Mme Marchand, son épouse, tenait une boutique contigüe à l'atelier qui était à la fois quincaillerie, droguerie, produits ménagers, vaisselle et cadeaux. Ma mère était sa cliente en produits ménagers courants, avec mes copains, nous achetions les gros élastiques noirs et carrés pour la confection de "taouels", ou élastiques plus petits pour motoriser nos sous-marins en manche à balai ou un " houla hop ", quand la mode fut venue, fils pour "scoubidou", et autres accessoires, ludiques et inutiles.

Toujours côté impair, et en descendant, au n° 31, l’atelier de menuiserie de François Divanac’h, un breton, chez lui ça sentait bon le bois, des millions de copeaux jonchaient le sol. Dans la journée on entendait chanter en cœur le bois et la scie à ruban. Il nous laissait récupérer des chutes de bois pour nos travaux de bricolage.

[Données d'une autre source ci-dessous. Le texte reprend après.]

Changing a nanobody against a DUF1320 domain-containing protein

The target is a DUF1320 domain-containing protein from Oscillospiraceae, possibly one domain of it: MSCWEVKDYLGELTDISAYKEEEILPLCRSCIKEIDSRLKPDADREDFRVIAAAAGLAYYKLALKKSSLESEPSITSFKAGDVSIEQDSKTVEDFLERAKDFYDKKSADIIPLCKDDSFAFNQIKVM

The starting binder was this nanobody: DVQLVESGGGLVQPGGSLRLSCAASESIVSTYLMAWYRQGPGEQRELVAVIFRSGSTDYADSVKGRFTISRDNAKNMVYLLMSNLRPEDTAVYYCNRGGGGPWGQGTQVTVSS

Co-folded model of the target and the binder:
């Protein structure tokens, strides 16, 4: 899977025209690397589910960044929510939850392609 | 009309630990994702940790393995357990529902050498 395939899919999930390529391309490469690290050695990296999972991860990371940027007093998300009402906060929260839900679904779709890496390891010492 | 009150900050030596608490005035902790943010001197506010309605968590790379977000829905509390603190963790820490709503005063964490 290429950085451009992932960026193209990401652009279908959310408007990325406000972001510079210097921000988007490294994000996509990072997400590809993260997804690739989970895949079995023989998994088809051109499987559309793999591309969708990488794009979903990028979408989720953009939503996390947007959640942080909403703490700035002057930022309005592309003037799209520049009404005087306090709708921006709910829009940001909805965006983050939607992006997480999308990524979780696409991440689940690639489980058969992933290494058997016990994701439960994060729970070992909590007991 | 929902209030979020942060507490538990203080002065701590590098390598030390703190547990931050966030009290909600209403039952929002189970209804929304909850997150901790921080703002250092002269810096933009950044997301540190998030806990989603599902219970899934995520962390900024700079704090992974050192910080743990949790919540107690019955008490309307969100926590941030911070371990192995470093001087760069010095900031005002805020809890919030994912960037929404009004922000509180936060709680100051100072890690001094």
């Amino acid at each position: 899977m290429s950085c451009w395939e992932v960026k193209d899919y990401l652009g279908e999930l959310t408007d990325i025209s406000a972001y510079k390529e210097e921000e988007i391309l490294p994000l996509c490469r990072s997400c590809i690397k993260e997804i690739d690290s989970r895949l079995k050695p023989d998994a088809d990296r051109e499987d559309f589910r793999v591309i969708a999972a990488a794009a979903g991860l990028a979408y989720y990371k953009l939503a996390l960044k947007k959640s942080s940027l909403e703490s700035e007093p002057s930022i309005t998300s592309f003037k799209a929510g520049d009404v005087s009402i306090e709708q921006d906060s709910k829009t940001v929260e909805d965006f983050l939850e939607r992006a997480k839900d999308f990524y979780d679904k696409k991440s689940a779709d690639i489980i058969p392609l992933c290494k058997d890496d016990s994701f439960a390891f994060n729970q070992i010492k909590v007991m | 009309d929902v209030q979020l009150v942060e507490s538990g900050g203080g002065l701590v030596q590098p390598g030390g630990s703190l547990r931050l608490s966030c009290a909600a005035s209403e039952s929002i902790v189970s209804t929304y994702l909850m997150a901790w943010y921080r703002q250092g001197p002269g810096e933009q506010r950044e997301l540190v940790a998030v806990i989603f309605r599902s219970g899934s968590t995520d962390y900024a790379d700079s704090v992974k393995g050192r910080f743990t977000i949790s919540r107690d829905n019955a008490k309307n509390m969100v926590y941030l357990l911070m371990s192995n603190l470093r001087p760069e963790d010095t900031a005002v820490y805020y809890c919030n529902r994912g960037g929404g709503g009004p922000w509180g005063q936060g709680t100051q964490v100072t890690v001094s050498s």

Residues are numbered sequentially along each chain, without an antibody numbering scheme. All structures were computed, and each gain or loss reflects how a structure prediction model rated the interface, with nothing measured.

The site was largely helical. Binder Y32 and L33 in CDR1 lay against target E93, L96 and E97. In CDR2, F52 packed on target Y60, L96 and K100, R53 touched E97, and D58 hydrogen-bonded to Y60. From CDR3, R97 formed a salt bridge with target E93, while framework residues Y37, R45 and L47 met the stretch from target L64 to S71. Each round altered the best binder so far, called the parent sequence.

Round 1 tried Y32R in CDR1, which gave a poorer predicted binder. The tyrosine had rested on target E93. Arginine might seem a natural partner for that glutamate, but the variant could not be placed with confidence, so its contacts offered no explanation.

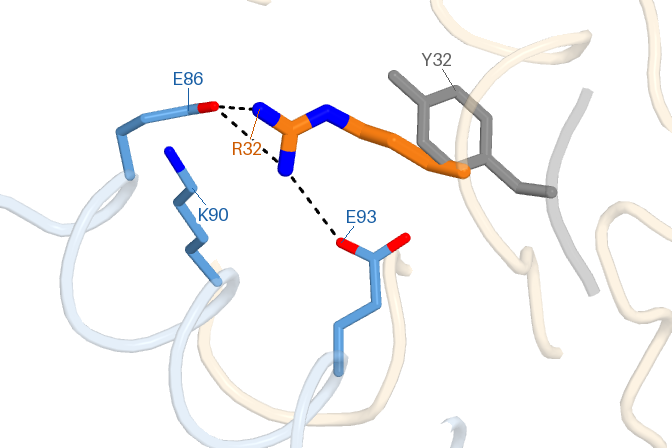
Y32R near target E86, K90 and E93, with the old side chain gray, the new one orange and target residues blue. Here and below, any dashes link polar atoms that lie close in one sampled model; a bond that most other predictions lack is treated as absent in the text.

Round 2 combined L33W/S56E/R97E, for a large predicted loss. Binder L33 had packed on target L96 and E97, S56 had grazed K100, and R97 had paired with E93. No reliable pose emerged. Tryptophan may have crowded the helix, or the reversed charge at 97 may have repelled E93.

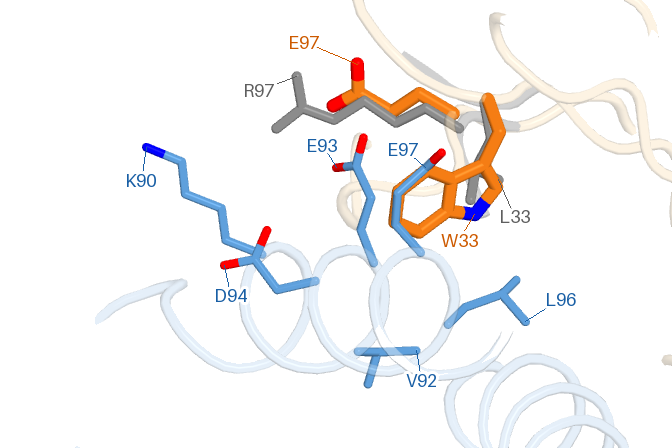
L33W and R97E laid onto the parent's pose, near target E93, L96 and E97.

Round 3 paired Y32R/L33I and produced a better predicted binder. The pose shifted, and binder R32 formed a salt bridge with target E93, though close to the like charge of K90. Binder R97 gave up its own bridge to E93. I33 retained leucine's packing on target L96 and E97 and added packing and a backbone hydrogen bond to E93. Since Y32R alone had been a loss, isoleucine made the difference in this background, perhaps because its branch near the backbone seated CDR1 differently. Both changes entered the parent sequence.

Un peu plus bas, après les premiers escaliers qui conduisaient au boulevard Saint-Saëns, Mr et Mme Baresi ; lui, cordonnier, était petit, tout en rondeur et avec un accent qui sentait la Sicile, son épouse vendait du vin de Pays, Sidi Brahim, Médéa, Mascara, Rabelais et vins de La Trappe, en bouteille ou au détail, chez eux, ça sentait le bouchon et le vin.

Ils étaient voisins du "moutchou", épicier bien connu, les boîtes de conserves toujours bien empilées, les sacs de légumes secs grands ouverts, qui vous tendaient les bras, des fruits et des légumes frais : " 5 articles, encaisse, s’y you plé " criait le vendeur au caissier, quand la ménagère de plus ou de moins 50 ans avait rempli son couffin, de 5 articles précisément !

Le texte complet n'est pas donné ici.